**INSTRUCTIONS TO FOLLOW**
Among the lines of data below, reproduce only those from the one with "The target is" through the one with "Computed backbone of", exactly as they stand, both ends included.

** INPUT FOR THIS TASK follows **

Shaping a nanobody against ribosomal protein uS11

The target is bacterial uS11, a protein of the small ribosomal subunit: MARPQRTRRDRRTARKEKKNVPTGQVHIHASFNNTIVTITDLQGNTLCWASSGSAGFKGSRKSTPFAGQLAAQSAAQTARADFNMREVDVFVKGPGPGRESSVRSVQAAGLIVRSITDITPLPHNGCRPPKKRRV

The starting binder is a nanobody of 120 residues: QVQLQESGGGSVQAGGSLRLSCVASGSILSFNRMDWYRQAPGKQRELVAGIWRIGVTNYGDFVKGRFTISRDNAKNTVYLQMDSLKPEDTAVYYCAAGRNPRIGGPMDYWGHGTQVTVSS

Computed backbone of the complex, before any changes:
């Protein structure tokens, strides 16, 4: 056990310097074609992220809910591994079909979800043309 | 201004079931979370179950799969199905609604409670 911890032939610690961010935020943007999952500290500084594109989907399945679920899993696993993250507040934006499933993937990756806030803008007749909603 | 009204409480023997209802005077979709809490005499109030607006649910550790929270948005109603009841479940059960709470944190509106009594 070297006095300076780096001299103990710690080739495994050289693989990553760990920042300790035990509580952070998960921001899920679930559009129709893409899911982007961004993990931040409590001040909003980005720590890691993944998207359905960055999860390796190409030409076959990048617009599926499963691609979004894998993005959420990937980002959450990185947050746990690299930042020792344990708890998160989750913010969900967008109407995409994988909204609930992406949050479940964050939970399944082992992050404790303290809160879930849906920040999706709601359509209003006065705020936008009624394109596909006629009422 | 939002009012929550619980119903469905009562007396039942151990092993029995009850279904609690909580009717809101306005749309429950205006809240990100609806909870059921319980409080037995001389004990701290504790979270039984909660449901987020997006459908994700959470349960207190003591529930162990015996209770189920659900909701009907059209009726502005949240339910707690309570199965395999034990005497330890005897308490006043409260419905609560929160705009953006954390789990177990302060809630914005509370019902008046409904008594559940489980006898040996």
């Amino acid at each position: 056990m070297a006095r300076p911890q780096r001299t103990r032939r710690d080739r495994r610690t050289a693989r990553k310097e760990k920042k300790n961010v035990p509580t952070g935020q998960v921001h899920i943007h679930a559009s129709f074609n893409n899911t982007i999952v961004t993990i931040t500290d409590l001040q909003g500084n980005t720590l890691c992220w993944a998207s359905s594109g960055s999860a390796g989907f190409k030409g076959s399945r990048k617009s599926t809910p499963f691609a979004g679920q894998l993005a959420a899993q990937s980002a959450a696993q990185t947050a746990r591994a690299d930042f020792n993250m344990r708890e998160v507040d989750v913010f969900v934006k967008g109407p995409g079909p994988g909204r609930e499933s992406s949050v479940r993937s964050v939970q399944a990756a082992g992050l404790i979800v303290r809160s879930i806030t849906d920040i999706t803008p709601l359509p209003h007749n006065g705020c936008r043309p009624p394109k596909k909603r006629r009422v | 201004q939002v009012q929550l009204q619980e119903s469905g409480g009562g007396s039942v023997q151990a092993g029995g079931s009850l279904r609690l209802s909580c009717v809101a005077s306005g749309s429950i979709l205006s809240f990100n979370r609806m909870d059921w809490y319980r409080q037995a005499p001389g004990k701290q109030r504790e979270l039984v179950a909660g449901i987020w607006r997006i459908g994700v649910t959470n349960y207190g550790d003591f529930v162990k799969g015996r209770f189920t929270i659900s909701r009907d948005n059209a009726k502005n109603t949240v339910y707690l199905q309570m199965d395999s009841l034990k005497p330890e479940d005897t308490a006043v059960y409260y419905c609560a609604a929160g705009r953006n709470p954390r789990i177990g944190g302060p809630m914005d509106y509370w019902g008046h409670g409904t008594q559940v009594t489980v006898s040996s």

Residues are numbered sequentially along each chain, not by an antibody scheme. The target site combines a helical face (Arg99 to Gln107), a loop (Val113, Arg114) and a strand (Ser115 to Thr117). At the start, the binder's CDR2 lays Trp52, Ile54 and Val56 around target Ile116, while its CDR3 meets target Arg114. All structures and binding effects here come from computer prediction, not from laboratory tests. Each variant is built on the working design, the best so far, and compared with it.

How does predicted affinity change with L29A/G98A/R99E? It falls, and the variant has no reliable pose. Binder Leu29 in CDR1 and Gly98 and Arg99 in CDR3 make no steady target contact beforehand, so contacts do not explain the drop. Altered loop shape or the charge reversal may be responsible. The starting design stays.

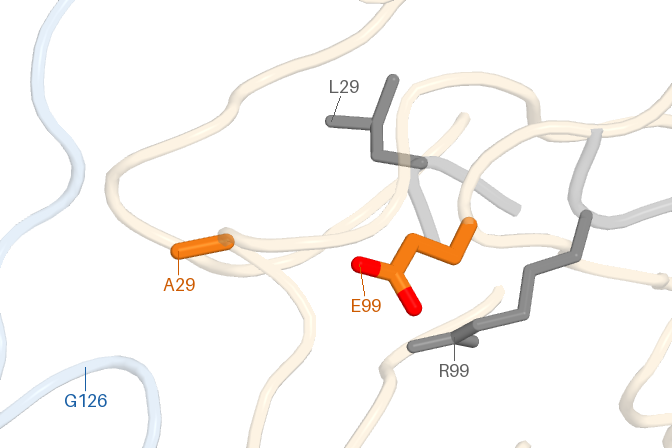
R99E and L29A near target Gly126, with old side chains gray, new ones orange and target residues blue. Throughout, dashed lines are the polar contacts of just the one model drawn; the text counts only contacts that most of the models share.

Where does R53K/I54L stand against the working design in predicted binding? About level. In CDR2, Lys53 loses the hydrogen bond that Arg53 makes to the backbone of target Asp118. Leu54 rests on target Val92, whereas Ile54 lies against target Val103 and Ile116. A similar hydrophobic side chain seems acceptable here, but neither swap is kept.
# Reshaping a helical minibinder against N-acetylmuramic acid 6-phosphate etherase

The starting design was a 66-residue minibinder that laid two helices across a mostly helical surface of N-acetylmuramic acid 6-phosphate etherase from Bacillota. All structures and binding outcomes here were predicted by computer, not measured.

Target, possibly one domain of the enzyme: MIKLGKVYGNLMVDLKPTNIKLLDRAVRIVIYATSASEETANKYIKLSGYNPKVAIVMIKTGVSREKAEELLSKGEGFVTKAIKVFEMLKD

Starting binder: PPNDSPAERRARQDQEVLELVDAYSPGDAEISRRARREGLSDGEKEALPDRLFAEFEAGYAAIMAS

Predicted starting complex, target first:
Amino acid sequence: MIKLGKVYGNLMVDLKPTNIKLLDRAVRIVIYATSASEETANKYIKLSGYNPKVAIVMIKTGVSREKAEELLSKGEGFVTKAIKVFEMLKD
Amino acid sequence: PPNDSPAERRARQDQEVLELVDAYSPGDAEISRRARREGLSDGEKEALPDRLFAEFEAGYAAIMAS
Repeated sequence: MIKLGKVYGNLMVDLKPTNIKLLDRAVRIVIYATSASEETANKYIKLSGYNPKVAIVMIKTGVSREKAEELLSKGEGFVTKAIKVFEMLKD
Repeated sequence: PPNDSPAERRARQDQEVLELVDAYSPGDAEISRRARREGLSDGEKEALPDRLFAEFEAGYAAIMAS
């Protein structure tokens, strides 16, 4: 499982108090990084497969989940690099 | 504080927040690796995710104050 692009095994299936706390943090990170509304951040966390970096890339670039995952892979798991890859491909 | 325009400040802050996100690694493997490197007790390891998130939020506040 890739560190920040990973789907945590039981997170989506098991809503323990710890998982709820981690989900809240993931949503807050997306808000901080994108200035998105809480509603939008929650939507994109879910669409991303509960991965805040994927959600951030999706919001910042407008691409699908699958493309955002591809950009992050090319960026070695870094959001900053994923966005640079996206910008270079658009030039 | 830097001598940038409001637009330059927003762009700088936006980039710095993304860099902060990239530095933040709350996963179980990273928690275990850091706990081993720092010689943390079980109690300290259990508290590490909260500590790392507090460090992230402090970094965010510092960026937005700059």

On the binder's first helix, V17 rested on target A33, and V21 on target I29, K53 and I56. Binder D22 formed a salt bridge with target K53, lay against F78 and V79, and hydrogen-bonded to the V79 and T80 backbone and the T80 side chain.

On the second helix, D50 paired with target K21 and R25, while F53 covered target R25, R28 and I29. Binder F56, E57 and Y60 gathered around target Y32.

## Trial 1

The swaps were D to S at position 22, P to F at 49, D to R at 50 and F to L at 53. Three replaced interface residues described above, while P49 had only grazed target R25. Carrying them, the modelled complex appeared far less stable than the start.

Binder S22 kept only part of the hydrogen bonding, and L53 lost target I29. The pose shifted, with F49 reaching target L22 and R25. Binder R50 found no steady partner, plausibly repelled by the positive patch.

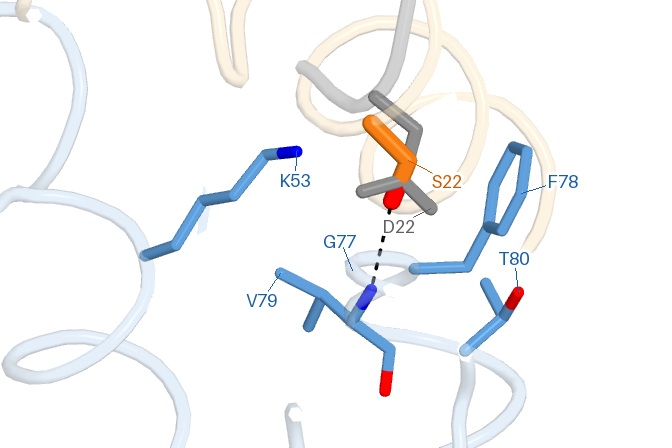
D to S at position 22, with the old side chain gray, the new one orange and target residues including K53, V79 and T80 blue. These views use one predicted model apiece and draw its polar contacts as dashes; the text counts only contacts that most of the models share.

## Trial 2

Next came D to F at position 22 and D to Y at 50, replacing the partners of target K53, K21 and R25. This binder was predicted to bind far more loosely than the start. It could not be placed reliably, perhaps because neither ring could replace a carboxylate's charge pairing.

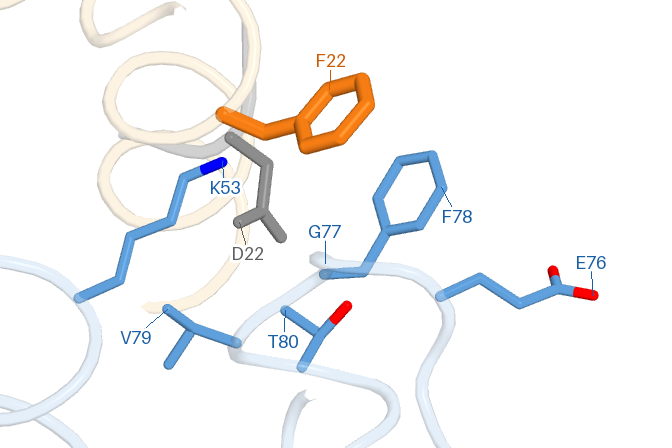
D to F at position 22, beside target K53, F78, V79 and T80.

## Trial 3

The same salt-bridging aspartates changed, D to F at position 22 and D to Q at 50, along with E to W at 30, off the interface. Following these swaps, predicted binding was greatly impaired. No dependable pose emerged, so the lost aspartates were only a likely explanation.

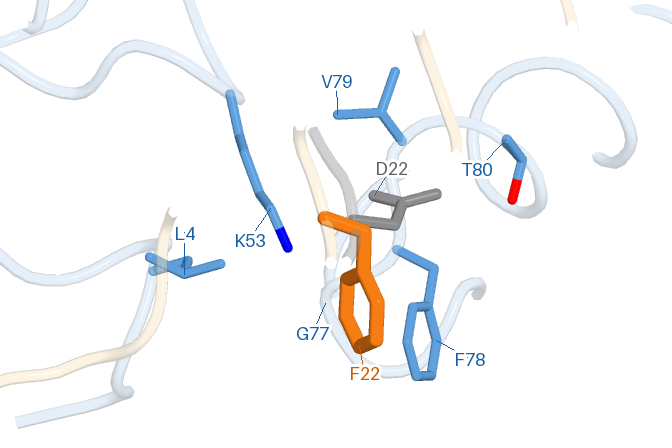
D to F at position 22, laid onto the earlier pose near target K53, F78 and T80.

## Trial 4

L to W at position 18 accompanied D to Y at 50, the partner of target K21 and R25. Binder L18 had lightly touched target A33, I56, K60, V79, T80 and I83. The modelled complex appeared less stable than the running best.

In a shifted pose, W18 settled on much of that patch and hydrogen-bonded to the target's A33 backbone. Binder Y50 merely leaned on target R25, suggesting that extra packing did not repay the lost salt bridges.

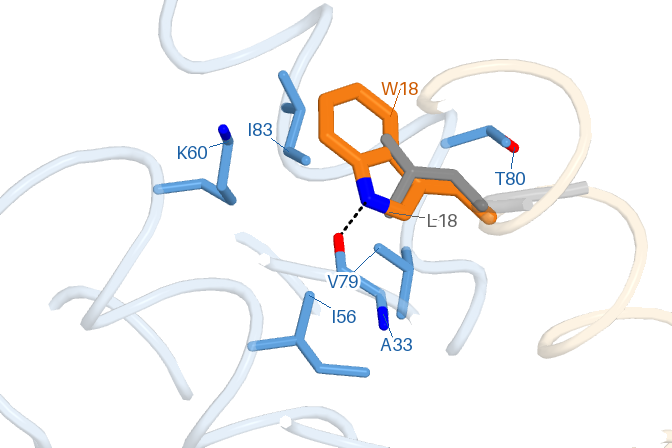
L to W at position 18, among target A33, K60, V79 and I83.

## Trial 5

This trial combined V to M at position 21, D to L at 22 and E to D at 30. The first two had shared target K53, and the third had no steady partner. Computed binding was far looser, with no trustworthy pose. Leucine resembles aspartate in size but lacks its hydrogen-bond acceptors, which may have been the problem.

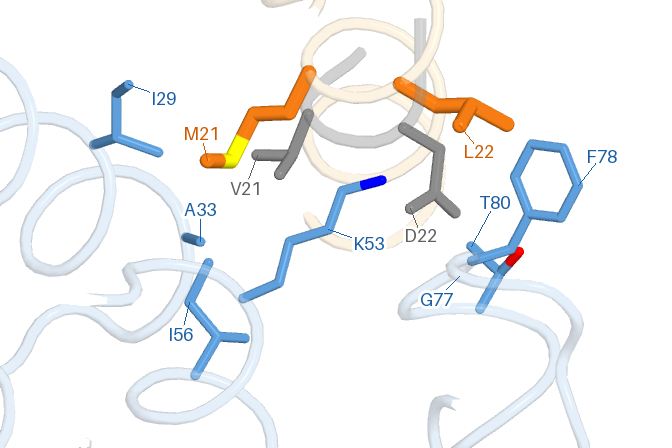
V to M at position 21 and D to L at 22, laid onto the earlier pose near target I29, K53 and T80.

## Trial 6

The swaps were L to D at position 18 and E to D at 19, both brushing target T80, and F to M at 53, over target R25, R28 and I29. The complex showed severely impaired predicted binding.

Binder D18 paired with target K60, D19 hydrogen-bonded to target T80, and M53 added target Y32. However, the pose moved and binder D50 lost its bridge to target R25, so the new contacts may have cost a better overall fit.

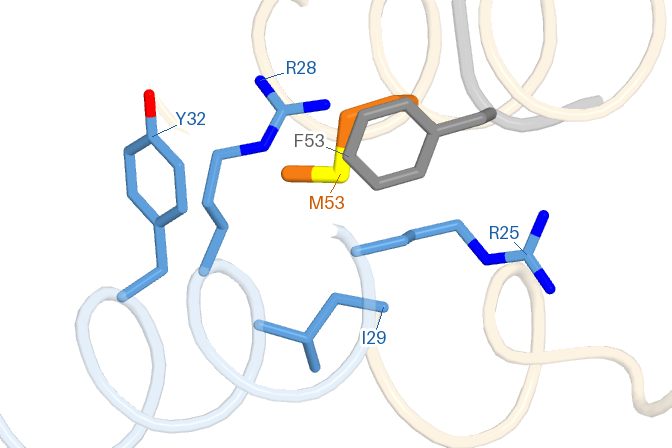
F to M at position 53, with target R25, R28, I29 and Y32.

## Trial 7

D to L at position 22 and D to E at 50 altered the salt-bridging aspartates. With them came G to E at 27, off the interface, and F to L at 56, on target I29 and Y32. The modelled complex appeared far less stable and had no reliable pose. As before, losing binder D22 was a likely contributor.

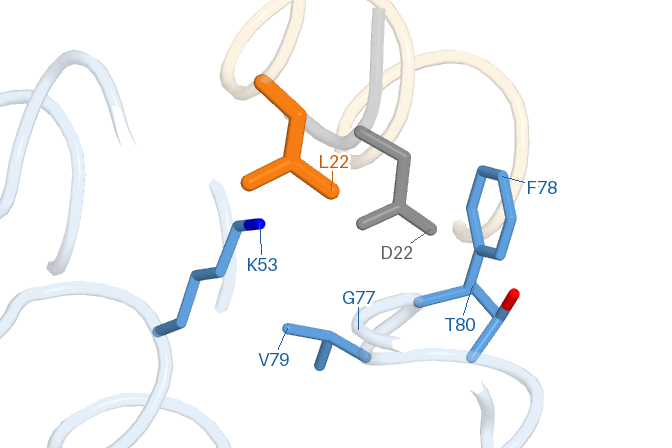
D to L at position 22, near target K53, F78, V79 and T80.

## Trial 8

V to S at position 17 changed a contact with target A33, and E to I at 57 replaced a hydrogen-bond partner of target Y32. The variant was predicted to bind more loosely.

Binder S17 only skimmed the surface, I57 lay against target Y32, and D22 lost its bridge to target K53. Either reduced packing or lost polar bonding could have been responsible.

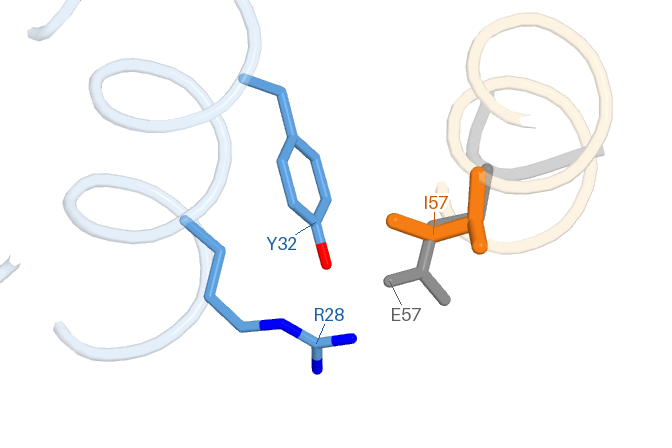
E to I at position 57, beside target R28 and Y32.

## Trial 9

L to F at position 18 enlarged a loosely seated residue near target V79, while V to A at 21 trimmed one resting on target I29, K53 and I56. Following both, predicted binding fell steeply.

** End of INPUT FOR THIS TASK **

**OUTPUT OF THE TASK**
The target is bacterial uS11, a protein of the small ribosomal subunit: MARPQRTRRDRRTARKEKKNVPTGQVHIHASFNNTIVTITDLQGNTLCWASSGSAGFKGSRKSTPFAGQLAAQSAAQTARADFNMREVDVFVKGPGPGRESSVRSVQAAGLIVRSITDITPLPHNGCRPPKKRRV

The starting binder is a nanobody of 120 residues: QVQLQESGGGSVQAGGSLRLSCVASGSILSFNRMDWYRQAPGKQRELVAGIWRIGVTNYGDFVKGRFTISRDNAKNTVYLQMDSLKPEDTAVYYCAAGRNPRIGGPMDYWGHGTQVTVSS

Computed backbone of the complex, before any changes:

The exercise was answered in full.